ご主人が和装柄の絵師である人の奥さんから、ご主人の異なる人気柄の着物に、着せ替えてほしい、と妻は頼まれていた。やっとこのたび、似合いそうな帯を用意して着せ替え、お引き渡しできた。オカゲで私も、お土産の梅の和菓子をお相伴し、初めて食すことができた。80年間京都で過ごして来たが、初めて知った銘菓だった。
6、今年は白い山ウドも。
もみ殻を村上瞳さんにもらっていたので、今年は2種の自生のウドを、共に白いウドにして、と願うことにした。

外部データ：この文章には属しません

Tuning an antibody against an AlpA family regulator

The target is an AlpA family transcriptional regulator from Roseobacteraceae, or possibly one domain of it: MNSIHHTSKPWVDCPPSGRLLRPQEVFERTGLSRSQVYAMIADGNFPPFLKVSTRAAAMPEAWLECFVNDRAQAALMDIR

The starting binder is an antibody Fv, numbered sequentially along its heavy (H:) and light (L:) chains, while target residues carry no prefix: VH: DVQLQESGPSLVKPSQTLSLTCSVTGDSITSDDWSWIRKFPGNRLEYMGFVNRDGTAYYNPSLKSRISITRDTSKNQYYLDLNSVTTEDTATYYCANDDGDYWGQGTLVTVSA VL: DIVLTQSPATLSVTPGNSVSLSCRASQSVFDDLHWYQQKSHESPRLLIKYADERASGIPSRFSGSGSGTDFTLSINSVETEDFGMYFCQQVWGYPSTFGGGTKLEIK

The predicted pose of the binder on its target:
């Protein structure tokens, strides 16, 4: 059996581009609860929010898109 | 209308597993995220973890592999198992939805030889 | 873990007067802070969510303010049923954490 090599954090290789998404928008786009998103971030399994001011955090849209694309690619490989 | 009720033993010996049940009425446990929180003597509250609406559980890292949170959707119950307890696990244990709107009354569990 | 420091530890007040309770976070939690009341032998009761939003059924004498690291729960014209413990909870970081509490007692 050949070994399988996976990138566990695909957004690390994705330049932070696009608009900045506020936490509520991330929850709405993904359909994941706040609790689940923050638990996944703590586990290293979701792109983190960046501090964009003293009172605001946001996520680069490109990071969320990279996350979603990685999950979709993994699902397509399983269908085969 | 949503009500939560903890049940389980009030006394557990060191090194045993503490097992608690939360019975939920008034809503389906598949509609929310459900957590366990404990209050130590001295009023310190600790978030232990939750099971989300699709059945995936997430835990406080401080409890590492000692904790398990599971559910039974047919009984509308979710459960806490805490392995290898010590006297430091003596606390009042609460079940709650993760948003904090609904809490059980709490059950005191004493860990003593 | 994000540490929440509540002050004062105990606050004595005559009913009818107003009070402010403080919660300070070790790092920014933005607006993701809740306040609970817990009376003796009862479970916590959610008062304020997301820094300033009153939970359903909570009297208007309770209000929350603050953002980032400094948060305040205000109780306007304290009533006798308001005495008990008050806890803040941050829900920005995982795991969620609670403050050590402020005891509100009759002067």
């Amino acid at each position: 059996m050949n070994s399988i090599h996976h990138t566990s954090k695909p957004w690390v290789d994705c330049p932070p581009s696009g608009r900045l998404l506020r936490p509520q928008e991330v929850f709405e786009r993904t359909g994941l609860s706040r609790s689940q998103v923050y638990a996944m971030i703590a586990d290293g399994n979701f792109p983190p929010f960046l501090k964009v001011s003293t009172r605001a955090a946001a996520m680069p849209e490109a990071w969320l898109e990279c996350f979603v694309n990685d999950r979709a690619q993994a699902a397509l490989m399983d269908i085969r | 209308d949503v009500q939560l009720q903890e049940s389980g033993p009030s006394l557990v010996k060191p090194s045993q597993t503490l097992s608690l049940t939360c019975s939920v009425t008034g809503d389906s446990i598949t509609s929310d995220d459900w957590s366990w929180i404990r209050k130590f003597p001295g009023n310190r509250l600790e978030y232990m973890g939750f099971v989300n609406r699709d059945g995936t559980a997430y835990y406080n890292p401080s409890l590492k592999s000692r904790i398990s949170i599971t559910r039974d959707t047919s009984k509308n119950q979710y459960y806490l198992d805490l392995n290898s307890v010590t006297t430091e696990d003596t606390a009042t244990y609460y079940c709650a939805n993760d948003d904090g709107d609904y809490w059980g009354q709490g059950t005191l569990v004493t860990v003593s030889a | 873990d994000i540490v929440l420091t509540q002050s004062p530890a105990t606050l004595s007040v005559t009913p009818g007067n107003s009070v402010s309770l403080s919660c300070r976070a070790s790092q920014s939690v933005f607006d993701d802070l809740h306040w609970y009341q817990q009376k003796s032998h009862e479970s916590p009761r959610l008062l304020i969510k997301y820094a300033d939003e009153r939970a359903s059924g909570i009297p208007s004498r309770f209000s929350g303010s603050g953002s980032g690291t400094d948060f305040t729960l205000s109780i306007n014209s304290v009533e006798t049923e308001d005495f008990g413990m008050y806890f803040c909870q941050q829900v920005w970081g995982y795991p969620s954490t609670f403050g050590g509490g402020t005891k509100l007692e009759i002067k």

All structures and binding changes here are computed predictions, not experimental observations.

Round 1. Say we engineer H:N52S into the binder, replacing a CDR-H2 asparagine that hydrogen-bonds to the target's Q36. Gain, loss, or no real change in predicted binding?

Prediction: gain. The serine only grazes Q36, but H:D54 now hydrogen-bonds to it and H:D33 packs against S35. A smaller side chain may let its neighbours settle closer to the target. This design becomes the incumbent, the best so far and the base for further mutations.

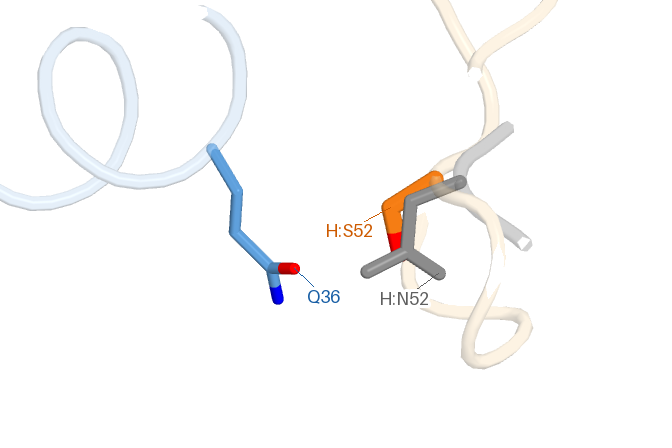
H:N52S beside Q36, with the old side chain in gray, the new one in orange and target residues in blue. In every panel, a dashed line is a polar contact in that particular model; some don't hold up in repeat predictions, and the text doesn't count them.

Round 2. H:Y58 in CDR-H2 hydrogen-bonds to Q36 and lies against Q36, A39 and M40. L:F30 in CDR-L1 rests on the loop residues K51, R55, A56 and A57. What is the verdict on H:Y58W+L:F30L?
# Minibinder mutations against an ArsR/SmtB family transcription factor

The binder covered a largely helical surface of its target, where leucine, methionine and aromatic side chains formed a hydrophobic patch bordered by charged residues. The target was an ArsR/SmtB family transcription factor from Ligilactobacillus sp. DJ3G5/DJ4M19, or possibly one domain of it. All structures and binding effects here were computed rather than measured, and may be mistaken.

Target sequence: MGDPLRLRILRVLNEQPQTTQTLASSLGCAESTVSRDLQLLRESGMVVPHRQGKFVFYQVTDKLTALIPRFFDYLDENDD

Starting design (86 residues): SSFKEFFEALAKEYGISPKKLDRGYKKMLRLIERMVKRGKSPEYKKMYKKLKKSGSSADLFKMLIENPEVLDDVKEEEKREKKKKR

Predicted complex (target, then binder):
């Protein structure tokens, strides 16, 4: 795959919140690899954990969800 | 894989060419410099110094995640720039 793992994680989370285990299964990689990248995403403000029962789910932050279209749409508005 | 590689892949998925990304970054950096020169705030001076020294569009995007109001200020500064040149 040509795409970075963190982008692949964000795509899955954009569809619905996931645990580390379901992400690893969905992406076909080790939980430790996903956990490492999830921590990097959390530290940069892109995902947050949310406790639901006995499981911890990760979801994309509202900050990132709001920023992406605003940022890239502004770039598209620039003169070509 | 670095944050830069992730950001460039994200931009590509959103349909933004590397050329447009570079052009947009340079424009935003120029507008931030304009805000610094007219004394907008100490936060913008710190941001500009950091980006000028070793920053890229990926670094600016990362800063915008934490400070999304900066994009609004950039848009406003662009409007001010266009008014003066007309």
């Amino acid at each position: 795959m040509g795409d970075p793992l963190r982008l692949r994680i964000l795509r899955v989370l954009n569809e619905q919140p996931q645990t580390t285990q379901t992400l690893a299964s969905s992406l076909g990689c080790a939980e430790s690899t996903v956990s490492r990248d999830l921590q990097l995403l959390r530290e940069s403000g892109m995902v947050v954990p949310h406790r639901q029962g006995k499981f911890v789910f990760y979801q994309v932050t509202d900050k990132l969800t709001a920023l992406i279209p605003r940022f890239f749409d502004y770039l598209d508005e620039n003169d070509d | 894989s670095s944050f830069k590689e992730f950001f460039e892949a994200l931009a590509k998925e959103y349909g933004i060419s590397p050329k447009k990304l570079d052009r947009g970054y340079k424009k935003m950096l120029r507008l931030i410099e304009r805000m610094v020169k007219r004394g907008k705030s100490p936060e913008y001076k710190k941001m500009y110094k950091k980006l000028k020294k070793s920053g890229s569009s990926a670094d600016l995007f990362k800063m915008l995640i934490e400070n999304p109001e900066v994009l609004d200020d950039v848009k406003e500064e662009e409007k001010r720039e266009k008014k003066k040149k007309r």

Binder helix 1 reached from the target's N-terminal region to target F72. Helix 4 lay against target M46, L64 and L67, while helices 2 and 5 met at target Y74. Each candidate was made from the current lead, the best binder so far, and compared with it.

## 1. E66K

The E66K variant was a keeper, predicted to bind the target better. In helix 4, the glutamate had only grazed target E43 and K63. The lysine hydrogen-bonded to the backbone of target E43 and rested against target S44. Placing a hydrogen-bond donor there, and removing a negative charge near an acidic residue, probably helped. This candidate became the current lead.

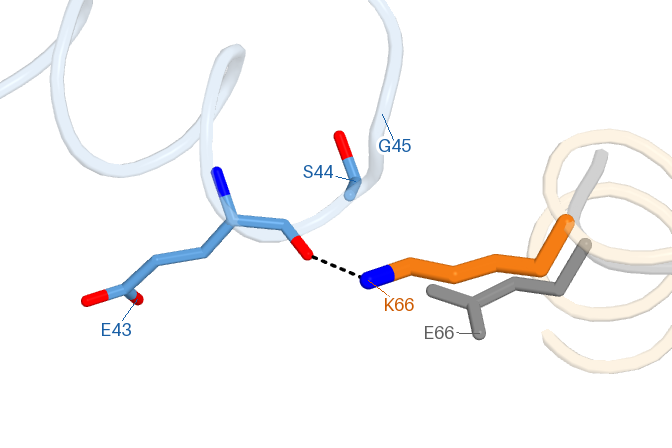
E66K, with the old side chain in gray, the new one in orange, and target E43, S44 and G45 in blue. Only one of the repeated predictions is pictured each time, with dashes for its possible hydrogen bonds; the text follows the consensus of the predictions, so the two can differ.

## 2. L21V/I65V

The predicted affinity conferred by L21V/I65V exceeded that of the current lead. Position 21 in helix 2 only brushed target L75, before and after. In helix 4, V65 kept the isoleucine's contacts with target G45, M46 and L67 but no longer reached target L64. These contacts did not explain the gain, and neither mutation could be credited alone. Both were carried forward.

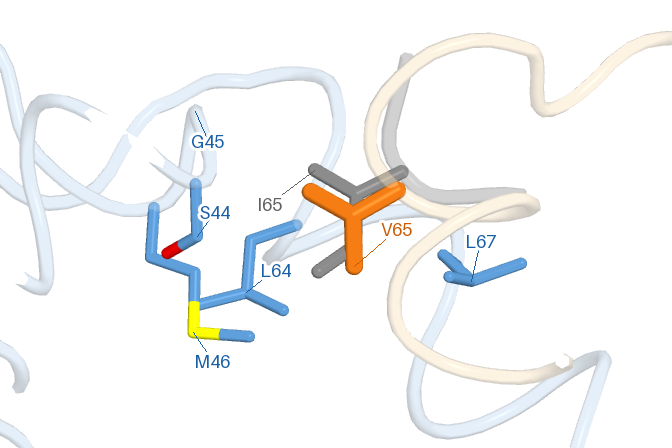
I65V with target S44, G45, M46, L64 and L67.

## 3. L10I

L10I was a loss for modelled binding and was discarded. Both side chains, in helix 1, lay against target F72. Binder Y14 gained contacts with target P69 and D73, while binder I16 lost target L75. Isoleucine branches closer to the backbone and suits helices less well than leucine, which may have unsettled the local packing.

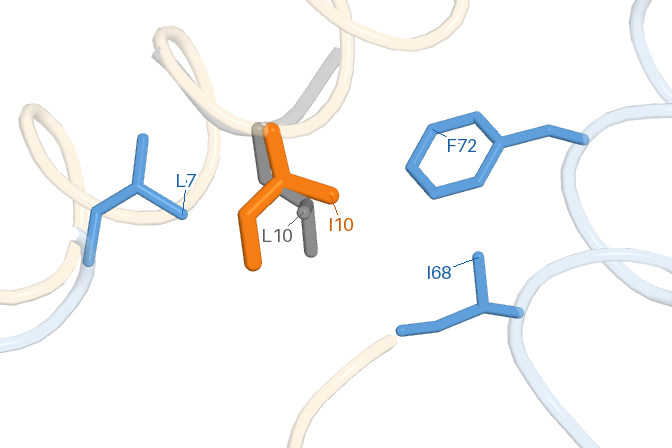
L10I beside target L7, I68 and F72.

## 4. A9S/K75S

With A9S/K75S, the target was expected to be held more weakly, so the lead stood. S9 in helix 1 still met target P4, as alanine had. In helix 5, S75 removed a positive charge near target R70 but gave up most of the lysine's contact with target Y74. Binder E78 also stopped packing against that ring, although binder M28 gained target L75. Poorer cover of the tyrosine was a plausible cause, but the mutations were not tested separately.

1種は、緑色の葉で、葉緑素の核がマグネシウム(Mg)のウド。他方は銅色の葉で、葉緑素の核が銅(Cu)のウド。動物の血液で言えば、赤い血のヘモグロビンと、ニナガイなどの青い血のヘモシアニンみたいだ。
この庭では、ワラビやタラも両方が自生している。
7、オリジナルは何でも世界1だろう。
世界幸福度ランキング2位のデンマークから迎える友人夫妻は、いよいよ来月早々のことになった。もちろん受け入れる条件は、妻の記憶力の不具合などで「母屋での自炊」を覚悟してもらっている。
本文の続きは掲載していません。